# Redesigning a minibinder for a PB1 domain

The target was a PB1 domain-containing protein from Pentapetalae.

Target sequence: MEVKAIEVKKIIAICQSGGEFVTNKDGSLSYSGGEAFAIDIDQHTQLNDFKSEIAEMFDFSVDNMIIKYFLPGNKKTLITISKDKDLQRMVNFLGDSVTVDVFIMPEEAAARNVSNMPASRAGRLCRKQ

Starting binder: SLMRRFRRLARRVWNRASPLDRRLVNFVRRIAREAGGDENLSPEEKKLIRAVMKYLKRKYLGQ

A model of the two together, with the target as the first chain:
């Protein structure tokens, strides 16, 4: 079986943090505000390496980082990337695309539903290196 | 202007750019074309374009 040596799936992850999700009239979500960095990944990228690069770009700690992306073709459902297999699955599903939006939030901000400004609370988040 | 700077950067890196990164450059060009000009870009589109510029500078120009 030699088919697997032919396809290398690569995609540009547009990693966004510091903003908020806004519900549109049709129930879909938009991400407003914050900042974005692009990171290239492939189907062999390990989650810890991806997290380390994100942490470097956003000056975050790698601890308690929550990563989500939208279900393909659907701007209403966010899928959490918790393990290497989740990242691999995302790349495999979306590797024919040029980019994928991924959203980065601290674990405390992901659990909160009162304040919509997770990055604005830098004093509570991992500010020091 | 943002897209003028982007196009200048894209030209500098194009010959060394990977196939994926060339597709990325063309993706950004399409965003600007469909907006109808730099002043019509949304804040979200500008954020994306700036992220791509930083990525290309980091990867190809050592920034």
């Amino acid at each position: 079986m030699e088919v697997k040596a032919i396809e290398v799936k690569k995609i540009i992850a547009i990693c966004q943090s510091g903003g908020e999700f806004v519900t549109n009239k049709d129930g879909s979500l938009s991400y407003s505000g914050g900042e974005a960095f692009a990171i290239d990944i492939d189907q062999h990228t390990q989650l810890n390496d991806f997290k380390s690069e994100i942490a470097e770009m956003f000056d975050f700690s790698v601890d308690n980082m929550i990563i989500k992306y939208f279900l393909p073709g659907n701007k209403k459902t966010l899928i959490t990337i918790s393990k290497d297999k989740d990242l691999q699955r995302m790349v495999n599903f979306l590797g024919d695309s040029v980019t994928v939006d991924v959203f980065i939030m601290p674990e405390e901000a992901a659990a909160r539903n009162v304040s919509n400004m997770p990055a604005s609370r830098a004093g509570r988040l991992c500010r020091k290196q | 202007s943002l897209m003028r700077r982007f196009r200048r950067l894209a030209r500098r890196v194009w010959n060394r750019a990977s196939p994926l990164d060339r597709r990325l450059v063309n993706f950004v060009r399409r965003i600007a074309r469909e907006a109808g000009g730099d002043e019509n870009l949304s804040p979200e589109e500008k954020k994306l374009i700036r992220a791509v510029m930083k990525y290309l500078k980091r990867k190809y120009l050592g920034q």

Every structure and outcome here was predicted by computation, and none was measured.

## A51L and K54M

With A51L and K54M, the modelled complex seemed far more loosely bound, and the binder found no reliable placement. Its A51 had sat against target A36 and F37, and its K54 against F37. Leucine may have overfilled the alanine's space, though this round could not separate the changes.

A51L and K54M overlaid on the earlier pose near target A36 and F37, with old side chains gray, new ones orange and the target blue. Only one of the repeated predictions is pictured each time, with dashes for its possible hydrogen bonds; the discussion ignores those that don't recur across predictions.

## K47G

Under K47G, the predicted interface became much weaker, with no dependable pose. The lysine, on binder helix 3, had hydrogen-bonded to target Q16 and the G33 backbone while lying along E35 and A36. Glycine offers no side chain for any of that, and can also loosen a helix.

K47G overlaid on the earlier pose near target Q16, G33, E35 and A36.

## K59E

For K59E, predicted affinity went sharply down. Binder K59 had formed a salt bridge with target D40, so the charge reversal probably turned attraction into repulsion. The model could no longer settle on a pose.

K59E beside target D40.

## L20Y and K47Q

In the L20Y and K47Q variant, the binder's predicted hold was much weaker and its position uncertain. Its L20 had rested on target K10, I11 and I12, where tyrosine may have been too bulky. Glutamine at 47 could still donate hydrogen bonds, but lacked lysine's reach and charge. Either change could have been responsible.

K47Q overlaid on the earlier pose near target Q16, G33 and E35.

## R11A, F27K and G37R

* _To do_
Check each line of the listing for "hydrogen". Show those that have it.

* _Response area_
A51L and K54M overlaid on the earlier pose near target A36 and F37, with old side chains gray, new ones orange and the target blue. Only one of the repeated predictions is pictured each time, with dashes for its possible hydrogen bonds; the discussion ignores those that don't recur across predictions.
Under K47G, the predicted interface became much weaker, with no dependable pose. The lysine, on binder helix 3, had hydrogen-bonded to target Q16 and the G33 backbone while lying along E35 and A36. Glycine offers no side chain for any of that, and can also loosen a helix.
In the L20Y and K47Q variant, the binder's predicted hold was much weaker and its position uncertain. Its L20 had rested on target K10, I11 and I12, where tyrosine may have been too bulky. Glutamine at 47 could still donate hydrogen bonds, but lacked lysine's reach and charge. Either change could have been responsible.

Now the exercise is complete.